See the 'crawling,' ball-shaped robot that rolled around the moon during Japan's historic first landing

When the Japanese Smart Lander for Investigating Moon (SLIM) spacecraft, nicknamed the "Moon Sniper," face-planted onto the lunar surface in 2024, an experimental rover told Earth scientists what happened. Rolling autonomously through the lunar dust, the transforming sphere-shaped robot — not unlike Star Wars’ BB-8 droid — photographed and transmitted images of the upside-down lander to Earth, completing its mission while SLIM slowly froze.

Now, a new paper, published Wednesday (June 10) in the journal Science Robotics, describes how that feat was possible and explains the role such rovers could play on future moon missions.

"The results highlight the potential of such platforms … as independent explorers, capable of accessing environments beyond the reach of a primary large spacecraft," the research team wrote in the paper, which was led by Daichi Hirano, a scientist with the Japan Aerospace Exploration Agency who designed the rover.

The ball-shaped rover, called the Palm-Sized Lunar Excursion Vehicle 2 (LEV-2), was one of the payloads on SLIM, which made a soft lunar touchdown on Jan. 19, 2024. The feat made Japan the fifth nation to reach the moon, but trouble arose when SLIM couldn't generate power with its solar panels.

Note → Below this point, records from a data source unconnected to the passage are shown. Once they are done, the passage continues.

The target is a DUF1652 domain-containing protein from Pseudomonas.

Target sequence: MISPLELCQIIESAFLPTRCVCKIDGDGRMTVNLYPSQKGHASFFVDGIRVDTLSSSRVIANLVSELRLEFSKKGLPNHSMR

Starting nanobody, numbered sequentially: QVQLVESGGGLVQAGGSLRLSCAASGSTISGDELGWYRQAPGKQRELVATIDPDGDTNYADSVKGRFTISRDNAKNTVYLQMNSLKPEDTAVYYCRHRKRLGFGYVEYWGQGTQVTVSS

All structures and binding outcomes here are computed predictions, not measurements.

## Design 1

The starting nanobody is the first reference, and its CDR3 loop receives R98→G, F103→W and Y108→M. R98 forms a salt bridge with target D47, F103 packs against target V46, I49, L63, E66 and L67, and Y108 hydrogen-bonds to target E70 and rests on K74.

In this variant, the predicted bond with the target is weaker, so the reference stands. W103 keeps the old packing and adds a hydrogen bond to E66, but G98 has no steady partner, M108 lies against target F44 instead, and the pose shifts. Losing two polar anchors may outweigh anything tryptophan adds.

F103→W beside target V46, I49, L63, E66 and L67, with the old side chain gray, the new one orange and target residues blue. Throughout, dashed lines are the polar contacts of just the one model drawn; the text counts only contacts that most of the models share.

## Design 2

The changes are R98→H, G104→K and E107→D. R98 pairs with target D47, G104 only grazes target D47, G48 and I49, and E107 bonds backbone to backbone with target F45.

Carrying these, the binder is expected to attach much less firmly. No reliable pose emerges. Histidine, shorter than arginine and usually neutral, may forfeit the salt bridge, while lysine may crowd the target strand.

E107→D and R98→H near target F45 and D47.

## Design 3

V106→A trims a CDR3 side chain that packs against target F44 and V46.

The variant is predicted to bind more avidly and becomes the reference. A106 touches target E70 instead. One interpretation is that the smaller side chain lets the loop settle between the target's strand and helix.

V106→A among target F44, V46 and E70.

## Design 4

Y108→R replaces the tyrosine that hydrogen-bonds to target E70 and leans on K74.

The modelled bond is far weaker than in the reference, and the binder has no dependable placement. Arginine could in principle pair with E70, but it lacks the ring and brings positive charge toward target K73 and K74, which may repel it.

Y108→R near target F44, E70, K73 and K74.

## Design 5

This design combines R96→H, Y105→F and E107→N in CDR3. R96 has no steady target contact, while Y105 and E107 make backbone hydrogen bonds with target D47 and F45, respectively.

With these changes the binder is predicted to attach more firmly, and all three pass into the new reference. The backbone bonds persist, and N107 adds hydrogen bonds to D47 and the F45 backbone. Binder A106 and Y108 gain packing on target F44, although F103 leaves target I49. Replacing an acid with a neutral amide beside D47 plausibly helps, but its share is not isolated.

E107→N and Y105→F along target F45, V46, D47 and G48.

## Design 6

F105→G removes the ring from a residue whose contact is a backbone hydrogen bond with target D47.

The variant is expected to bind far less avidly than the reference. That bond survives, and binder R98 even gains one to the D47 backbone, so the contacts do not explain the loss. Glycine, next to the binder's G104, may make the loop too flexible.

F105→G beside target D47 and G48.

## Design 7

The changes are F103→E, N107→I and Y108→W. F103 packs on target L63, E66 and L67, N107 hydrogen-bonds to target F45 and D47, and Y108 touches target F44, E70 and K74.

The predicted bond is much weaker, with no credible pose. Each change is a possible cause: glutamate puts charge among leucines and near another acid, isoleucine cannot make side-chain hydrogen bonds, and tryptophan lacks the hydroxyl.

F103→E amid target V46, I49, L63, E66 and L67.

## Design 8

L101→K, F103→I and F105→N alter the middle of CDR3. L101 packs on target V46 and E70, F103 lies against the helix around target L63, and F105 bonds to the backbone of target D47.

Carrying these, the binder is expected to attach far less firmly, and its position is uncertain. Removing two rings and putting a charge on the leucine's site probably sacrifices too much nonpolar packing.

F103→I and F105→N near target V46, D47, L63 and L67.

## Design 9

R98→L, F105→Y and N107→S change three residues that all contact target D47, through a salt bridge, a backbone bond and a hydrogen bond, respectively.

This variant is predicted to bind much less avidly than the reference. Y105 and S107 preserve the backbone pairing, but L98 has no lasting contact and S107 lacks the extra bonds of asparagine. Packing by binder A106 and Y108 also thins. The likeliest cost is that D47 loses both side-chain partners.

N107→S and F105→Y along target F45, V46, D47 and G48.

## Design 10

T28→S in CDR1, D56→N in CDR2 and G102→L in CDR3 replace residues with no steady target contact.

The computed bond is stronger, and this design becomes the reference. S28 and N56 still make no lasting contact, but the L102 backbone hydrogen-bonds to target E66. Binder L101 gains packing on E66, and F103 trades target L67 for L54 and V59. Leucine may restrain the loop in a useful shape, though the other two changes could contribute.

While SLIM was running on reserve battery power, it deployed LEV-2 — a morphable, spherical robot that could change shape using two wheels inside the ball, depending on the terrain it encountered — as well as LEV-1, a rover that "hopped" across the terrain. After being deployed, LEV-2 operated for about 100 minutes and relayed information through LEV-1, before losing communication.

Despite its short life, LEV-2 proved crucial to the mission's troubleshooting, as it showed that the SLIM lander had fallen upside-down on the surface, the authors wrote in the new paper.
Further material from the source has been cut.